Battery capacity is an issue. I think to run two fridges or bigger fridges you really need to have more amp hours. We can just get by with careful management and turning off the little fridge sometimes. If we went lithium this would get us there, but that is expensive, and would require moving the battery to the back somewhere. Where? We’ve just decided not to go down this rabbit hole. Maybe someday.
The little fridge, the Indel B, is not a very good fridge. I have a clamp on amp meter, so we’ve seen it draws the same amps as the back fridge when it’s running, but due to the lower quality insulation and smaller thermal mass of the contents this fridge runs more often than the back, and therefore uses more power. Both fridges use 2.4A when running, but how often they kick on is the difference.
Right now all of the loads are wired directly to the battery. This is an embarrassing setup, where we have a three studs leading off the auxiliary battery with wires stacked up on the studs. Each load has an inline fuse somewhere along the line. This is stupid. Soon we plan to run a single wire from the aux. battery to a fuse block, and then all loads from the fuse block. This will be much tidier, easier to troubleshoot, be less susceptible to chafe, etc.
Also the DC-DC charger is mounted in the engine bay. I don’t really recommend this setup. If we had a better packing system in the back I’d be inclined to put this near the perspective fuse block.
I also plan to install a Victron battery monitor with a shunt for real time load senseing [edit: This is now done! It’s much better. I will update the post soon[, to get a better idea of what exactly is using power, when and how much. This will inform any future changes to our battery, either chemistry or capacity.
Thanks for this. Just what I asked for. The link for details of the “fancy 12v socket USB outlet to charge our laptops via USB-C,” did not work so details of this would be appreciated.
Cheers B
You’re welcome. I updated the link. You might have to cut/paste.
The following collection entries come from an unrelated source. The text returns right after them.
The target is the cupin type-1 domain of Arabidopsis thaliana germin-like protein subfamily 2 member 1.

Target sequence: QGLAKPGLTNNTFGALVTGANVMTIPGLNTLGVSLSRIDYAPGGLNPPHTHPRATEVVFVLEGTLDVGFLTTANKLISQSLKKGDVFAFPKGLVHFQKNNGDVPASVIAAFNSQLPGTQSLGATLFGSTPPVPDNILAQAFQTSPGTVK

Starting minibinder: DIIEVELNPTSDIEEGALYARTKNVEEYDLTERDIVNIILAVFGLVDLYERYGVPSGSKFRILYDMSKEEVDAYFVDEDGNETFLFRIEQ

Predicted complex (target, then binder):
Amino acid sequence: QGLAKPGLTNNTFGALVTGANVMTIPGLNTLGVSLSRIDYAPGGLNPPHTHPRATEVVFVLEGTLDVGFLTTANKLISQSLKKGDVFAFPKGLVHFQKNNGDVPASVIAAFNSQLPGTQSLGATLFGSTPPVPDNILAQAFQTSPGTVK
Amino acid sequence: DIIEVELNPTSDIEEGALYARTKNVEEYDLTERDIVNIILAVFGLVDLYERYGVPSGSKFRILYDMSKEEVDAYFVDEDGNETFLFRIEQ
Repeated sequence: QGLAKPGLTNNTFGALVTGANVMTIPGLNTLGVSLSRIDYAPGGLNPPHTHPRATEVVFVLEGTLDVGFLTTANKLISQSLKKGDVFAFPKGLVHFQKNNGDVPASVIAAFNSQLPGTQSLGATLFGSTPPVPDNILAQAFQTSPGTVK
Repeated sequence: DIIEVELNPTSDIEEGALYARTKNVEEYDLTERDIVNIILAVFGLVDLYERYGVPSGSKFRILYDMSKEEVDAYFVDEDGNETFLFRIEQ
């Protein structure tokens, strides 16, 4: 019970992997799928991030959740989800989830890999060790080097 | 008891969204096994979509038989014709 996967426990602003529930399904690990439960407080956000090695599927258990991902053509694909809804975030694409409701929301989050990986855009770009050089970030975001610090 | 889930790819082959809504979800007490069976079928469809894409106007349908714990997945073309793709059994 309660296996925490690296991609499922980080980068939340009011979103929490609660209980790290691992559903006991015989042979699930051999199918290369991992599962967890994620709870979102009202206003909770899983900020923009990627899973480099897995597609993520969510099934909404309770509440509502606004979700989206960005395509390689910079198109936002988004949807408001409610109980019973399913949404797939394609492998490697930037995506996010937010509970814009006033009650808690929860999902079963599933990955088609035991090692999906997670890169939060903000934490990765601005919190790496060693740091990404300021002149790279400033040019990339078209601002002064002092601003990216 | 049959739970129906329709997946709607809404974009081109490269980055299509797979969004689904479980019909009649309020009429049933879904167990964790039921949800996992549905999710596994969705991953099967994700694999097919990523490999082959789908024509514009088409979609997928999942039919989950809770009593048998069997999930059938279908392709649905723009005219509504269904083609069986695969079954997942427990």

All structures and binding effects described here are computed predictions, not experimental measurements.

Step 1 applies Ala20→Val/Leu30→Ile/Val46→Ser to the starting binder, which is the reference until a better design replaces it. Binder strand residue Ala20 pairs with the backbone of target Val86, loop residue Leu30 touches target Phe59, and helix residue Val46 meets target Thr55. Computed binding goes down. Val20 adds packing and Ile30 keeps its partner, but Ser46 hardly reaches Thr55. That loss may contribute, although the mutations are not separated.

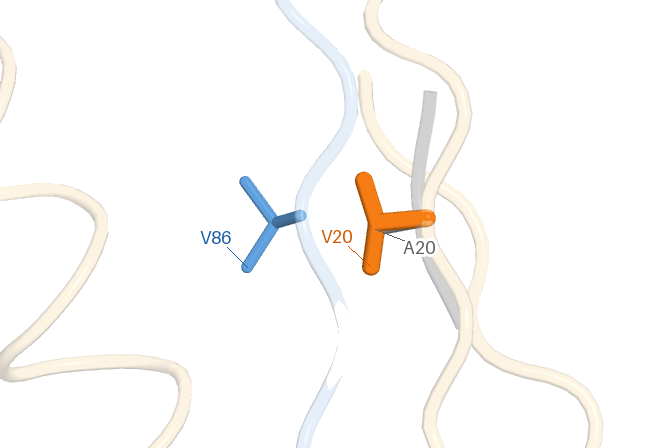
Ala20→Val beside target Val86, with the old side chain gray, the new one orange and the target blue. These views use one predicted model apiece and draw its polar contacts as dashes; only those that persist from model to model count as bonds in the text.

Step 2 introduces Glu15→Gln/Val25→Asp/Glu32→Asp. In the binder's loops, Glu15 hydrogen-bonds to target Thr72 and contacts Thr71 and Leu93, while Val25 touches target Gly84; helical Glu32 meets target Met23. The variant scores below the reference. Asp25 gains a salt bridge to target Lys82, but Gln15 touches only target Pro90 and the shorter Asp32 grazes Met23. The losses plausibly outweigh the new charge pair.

I’m sure that is not the only one, but it works well for us.
Very nice article Andrew.
I am using a very similar but slightly simpler system in my Landcruiser 200 GX.
Two Lead Acid 80 Amp starter batteries (standard in the Cruiser)
One Lead Crystal 80 Amp mounted in the rear.
Two 80 Watts Monocrystalline solar panels on top of the hard shell tent.
One rear mounted MPPT charge controller.
One 10 Amp CTEC charger, also rear mounted.
The whole system is interconnected, no solenoids, nothing. The charge controller is set to 14.6 Volts, the alternator is doing 13.9 to 14 Volts and for the last 5 years the setup is producing the goods faultlessly. The vehicle is used for overlanding and holiday trips. The fridge/freezer is a National Luna weekender.
Note: Never fix-mount a flexible panel. The vibrations caused by wind and road will lead to hair cracks in no time and render the panel useless. The panels are also less efficient.
Cheers
Jurgen
thanks for this andrew. Good detail with pros and cons. much appreciated.